+++ Material for this task
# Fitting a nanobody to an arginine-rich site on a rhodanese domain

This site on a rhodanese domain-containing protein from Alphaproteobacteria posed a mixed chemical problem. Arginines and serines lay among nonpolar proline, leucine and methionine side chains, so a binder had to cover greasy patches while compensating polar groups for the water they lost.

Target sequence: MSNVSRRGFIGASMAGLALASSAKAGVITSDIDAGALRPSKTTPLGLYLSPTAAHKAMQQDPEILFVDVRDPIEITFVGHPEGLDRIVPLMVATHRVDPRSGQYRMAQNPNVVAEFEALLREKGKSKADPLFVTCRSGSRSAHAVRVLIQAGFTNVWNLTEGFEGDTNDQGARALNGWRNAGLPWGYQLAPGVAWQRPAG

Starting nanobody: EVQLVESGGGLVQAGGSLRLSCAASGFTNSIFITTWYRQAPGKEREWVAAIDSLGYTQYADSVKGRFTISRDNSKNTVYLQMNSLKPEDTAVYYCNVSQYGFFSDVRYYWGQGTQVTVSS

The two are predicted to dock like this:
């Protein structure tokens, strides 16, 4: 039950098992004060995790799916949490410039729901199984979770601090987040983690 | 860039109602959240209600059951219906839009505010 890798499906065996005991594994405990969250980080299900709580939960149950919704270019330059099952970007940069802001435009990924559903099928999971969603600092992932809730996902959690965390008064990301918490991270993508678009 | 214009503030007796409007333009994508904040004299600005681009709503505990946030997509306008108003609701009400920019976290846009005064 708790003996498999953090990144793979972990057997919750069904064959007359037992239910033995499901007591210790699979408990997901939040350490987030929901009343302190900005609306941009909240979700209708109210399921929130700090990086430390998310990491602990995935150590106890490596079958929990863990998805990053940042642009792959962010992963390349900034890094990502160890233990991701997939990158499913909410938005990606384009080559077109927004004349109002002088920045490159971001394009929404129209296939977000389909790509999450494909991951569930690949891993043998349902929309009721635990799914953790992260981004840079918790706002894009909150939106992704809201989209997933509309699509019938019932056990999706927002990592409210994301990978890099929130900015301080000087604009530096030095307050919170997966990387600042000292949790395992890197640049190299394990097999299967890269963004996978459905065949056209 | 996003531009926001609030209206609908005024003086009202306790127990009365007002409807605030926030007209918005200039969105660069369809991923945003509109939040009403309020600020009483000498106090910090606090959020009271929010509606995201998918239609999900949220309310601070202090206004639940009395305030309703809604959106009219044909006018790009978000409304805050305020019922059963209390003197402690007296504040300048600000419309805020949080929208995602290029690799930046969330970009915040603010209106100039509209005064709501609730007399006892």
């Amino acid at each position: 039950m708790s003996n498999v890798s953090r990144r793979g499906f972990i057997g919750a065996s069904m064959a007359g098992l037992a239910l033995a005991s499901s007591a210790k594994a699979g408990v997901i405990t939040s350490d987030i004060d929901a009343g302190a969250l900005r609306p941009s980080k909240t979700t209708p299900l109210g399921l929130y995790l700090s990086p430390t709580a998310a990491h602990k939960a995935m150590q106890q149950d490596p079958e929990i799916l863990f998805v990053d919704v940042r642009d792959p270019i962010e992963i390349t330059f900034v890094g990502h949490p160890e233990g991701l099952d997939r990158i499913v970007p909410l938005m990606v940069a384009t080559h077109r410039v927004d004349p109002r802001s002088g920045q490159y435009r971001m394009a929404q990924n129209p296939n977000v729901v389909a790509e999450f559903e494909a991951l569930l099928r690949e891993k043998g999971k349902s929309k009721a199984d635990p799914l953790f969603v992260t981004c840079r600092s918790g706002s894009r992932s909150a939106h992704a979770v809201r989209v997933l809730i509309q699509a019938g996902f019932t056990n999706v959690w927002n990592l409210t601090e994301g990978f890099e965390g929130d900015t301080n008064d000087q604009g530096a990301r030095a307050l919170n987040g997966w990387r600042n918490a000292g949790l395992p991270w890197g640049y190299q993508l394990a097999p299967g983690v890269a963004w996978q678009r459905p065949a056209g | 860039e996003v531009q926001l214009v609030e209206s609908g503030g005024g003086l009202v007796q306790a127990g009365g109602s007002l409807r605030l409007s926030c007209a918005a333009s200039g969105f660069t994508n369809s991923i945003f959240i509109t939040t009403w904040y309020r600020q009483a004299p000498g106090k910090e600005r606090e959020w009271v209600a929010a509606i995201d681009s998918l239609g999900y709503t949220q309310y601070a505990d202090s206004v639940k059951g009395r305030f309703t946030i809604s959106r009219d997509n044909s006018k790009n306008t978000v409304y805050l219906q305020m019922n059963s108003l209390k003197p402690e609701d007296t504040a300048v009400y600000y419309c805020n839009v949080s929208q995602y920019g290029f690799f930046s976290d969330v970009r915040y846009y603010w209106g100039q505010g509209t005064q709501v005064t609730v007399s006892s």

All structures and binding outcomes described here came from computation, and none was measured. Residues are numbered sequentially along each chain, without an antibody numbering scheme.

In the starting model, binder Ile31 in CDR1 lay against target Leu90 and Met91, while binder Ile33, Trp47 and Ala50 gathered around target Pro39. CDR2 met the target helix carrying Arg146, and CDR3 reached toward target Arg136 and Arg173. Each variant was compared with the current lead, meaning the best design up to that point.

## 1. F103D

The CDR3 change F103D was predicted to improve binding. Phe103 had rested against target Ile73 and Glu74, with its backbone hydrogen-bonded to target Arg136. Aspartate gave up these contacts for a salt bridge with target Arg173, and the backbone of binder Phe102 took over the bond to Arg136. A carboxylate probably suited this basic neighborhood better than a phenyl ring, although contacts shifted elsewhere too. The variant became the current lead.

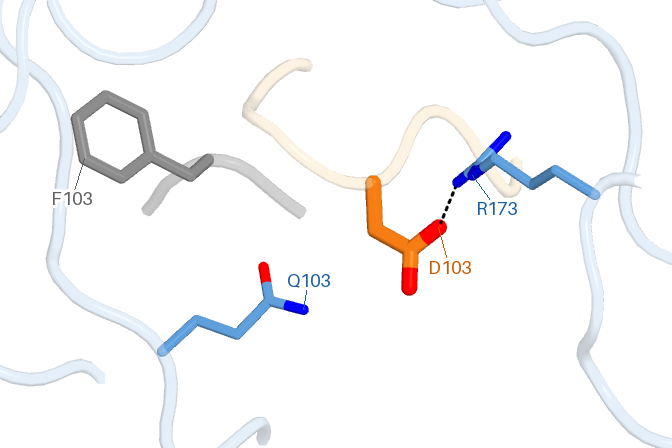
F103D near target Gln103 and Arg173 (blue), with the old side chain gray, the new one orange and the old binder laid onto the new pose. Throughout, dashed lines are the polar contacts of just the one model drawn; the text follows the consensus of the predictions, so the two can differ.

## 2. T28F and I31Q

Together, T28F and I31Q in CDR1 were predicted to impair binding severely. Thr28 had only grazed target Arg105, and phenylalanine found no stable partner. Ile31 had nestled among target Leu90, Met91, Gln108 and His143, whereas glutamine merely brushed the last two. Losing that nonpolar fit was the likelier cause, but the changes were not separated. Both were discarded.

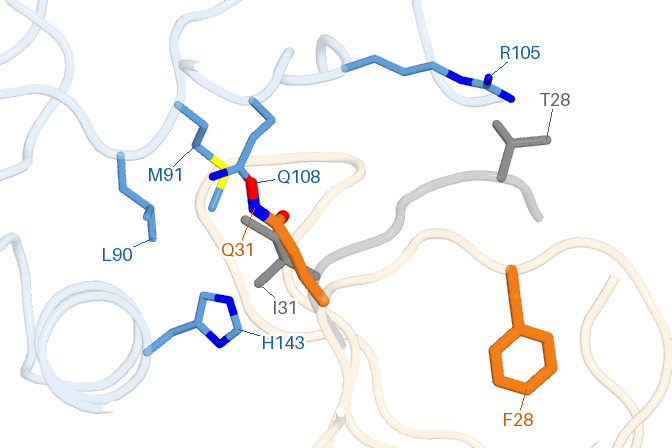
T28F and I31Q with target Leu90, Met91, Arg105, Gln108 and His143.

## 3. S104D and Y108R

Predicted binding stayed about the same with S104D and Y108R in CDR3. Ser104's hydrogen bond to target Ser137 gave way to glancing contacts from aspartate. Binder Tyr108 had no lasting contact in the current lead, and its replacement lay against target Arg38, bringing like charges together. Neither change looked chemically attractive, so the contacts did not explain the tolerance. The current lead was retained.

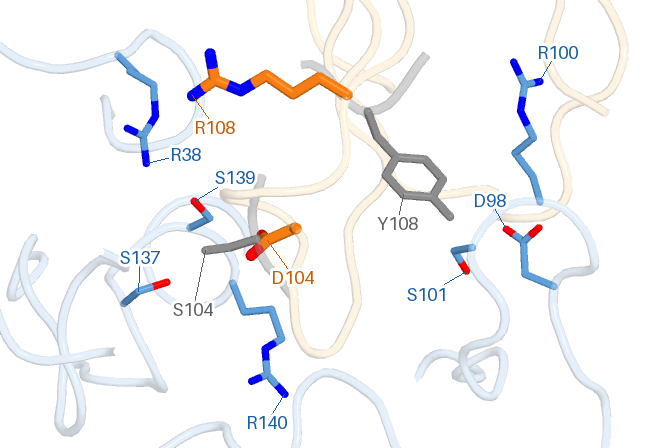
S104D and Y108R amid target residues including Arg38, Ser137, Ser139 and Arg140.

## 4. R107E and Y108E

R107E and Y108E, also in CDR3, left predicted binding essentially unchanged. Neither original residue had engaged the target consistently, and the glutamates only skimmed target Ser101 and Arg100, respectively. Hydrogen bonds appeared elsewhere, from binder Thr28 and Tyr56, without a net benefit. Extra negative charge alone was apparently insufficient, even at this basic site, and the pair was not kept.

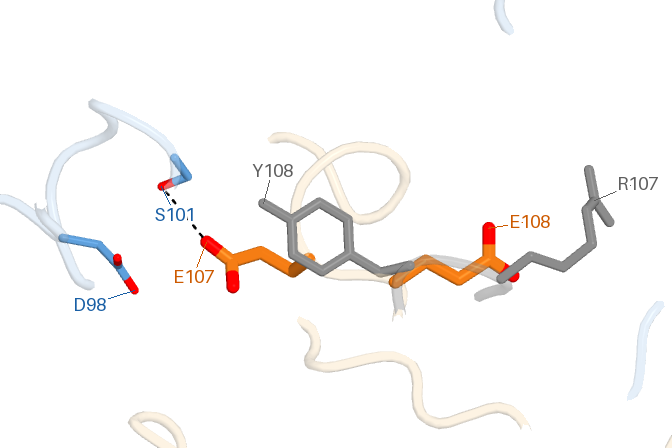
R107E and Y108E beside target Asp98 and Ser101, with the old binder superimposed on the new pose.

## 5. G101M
++++++
▶ [The problem] Omit every picture while transcribing the records above exactly.

▶ [Result]
# Fitting a nanobody to an arginine-rich site on a rhodanese domain

This site on a rhodanese domain-containing protein from Alphaproteobacteria posed a mixed chemical problem. Arginines and serines lay among nonpolar proline, leucine and methionine side chains, so a binder had to cover greasy patches while compensating polar groups for the water they lost.

Target sequence: MSNVSRRGFIGASMAGLALASSAKAGVITSDIDAGALRPSKTTPLGLYLSPTAAHKAMQQDPEILFVDVRDPIEITFVGHPEGLDRIVPLMVATHRVDPRSGQYRMAQNPNVVAEFEALLREKGKSKADPLFVTCRSGSRSAHAVRVLIQAGFTNVWNLTEGFEGDTNDQGARALNGWRNAGLPWGYQLAPGVAWQRPAG

Starting nanobody: EVQLVESGGGLVQAGGSLRLSCAASGFTNSIFITTWYRQAPGKEREWVAAIDSLGYTQYADSVKGRFTISRDNSKNTVYLQMNSLKPEDTAVYYCNVSQYGFFSDVRYYWGQGTQVTVSS

The two are predicted to dock like this:
């Protein structure tokens, strides 16, 4: 039950098992004060995790799916949490410039729901199984979770601090987040983690 | 860039109602959240209600059951219906839009505010 890798499906065996005991594994405990969250980080299900709580939960149950919704270019330059099952970007940069802001435009990924559903099928999971969603600092992932809730996902959690965390008064990301918490991270993508678009 | 214009503030007796409007333009994508904040004299600005681009709503505990946030997509306008108003609701009400920019976290846009005064 708790003996498999953090990144793979972990057997919750069904064959007359037992239910033995499901007591210790699979408990997901939040350490987030929901009343302190900005609306941009909240979700209708109210399921929130700090990086430390998310990491602990995935150590106890490596079958929990863990998805990053940042642009792959962010992963390349900034890094990502160890233990991701997939990158499913909410938005990606384009080559077109927004004349109002002088920045490159971001394009929404129209296939977000389909790509999450494909991951569930690949891993043998349902929309009721635990799914953790992260981004840079918790706002894009909150939106992704809201989209997933509309699509019938019932056990999706927002990592409210994301990978890099929130900015301080000087604009530096030095307050919170997966990387600042000292949790395992890197640049190299394990097999299967890269963004996978459905065949056209 | 996003531009926001609030209206609908005024003086009202306790127990009365007002409807605030926030007209918005200039969105660069369809991923945003509109939040009403309020600020009483000498106090910090606090959020009271929010509606995201998918239609999900949220309310601070202090206004639940009395305030309703809604959106009219044909006018790009978000409304805050305020019922059963209390003197402690007296504040300048600000419309805020949080929208995602290029690799930046969330970009915040603010209106100039509209005064709501609730007399006892």
């Amino acid at each position: 039950m708790s003996n498999v890798s953090r990144r793979g499906f972990i057997g919750a065996s069904m064959a007359g098992l037992a239910l033995a005991s499901s007591a210790k594994a699979g408990v997901i405990t939040s350490d987030i004060d929901a009343g302190a969250l900005r609306p941009s980080k909240t979700t209708p299900l109210g399921l929130y995790l700090s990086p430390t709580a998310a990491h602990k939960a995935m150590q106890q149950d490596p079958e929990i799916l863990f998805v990053d919704v940042r642009d792959p270019i962010e992963i390349t330059f900034v890094g990502h949490p160890e233990g991701l099952d997939r990158i499913v970007p909410l938005m990606v940069a384009t080559h077109r410039v927004d004349p109002r802001s002088g920045q490159y435009r971001m394009a929404q990924n129209p296939n977000v729901v389909a790509e999450f559903e494909a991951l569930l099928r690949e891993k043998g999971k349902s929309k009721a199984d635990p799914l953790f969603v992260t981004c840079r600092s918790g706002s894009r992932s909150a939106h992704a979770v809201r989209v997933l809730i509309q699509a019938g996902f019932t056990n999706v959690w927002n990592l409210t601090e994301g990978f890099e965390g929130d900015t301080n008064d000087q604009g530096a990301r030095a307050l919170n987040g997966w990387r600042n918490a000292g949790l395992p991270w890197g640049y190299q993508l394990a097999p299967g983690v890269a963004w996978q678009r459905p065949a056209g | 860039e996003v531009q926001l214009v609030e209206s609908g503030g005024g003086l009202v007796q306790a127990g009365g109602s007002l409807r605030l409007s926030c007209a918005a333009s200039g969105f660069t994508n369809s991923i945003f959240i509109t939040t009403w904040y309020r600020q009483a004299p000498g106090k910090e600005r606090e959020w009271v209600a929010a509606i995201d681009s998918l239609g999900y709503t949220q309310y601070a505990d202090s206004v639940k059951g009395r305030f309703t946030i809604s959106r009219d997509n044909s006018k790009n306008t978000v409304y805050l219906q305020m019922n059963s108003l209390k003197p402690e609701d007296t504040a300048v009400y600000y419309c805020n839009v949080s929208q995602y920019g290029f690799f930046s976290d969330v970009r915040y846009y603010w209106g100039q505010g509209t005064q709501v005064t609730v007399s006892s």

All structures and binding outcomes described here came from computation, and none was measured. Residues are numbered sequentially along each chain, without an antibody numbering scheme.

In the starting model, binder Ile31 in CDR1 lay against target Leu90 and Met91, while binder Ile33, Trp47 and Ala50 gathered around target Pro39. CDR2 met the target helix carrying Arg146, and CDR3 reached toward target Arg136 and Arg173. Each variant was compared with the current lead, meaning the best design up to that point.

## 1. F103D

The CDR3 change F103D was predicted to improve binding. Phe103 had rested against target Ile73 and Glu74, with its backbone hydrogen-bonded to target Arg136. Aspartate gave up these contacts for a salt bridge with target Arg173, and the backbone of binder Phe102 took over the bond to Arg136. A carboxylate probably suited this basic neighborhood better than a phenyl ring, although contacts shifted elsewhere too. The variant became the current lead.

F103D near target Gln103 and Arg173 (blue), with the old side chain gray, the new one orange and the old binder laid onto the new pose. Throughout, dashed lines are the polar contacts of just the one model drawn; the text follows the consensus of the predictions, so the two can differ.

## 2. T28F and I31Q

Together, T28F and I31Q in CDR1 were predicted to impair binding severely. Thr28 had only grazed target Arg105, and phenylalanine found no stable partner. Ile31 had nestled among target Leu90, Met91, Gln108 and His143, whereas glutamine merely brushed the last two. Losing that nonpolar fit was the likelier cause, but the changes were not separated. Both were discarded.

T28F and I31Q with target Leu90, Met91, Arg105, Gln108 and His143.

## 3. S104D and Y108R

Predicted binding stayed about the same with S104D and Y108R in CDR3. Ser104's hydrogen bond to target Ser137 gave way to glancing contacts from aspartate. Binder Tyr108 had no lasting contact in the current lead, and its replacement lay against target Arg38, bringing like charges together. Neither change looked chemically attractive, so the contacts did not explain the tolerance. The current lead was retained.

S104D and Y108R amid target residues including Arg38, Ser137, Ser139 and Arg140.

## 4. R107E and Y108E

R107E and Y108E, also in CDR3, left predicted binding essentially unchanged. Neither original residue had engaged the target consistently, and the glutamates only skimmed target Ser101 and Arg100, respectively. Hydrogen bonds appeared elsewhere, from binder Thr28 and Tyr56, without a net benefit. Extra negative charge alone was apparently insufficient, even at this basic site, and the pair was not kept.

R107E and Y108E beside target Asp98 and Ser101, with the old binder superimposed on the new pose.

## 5. G101M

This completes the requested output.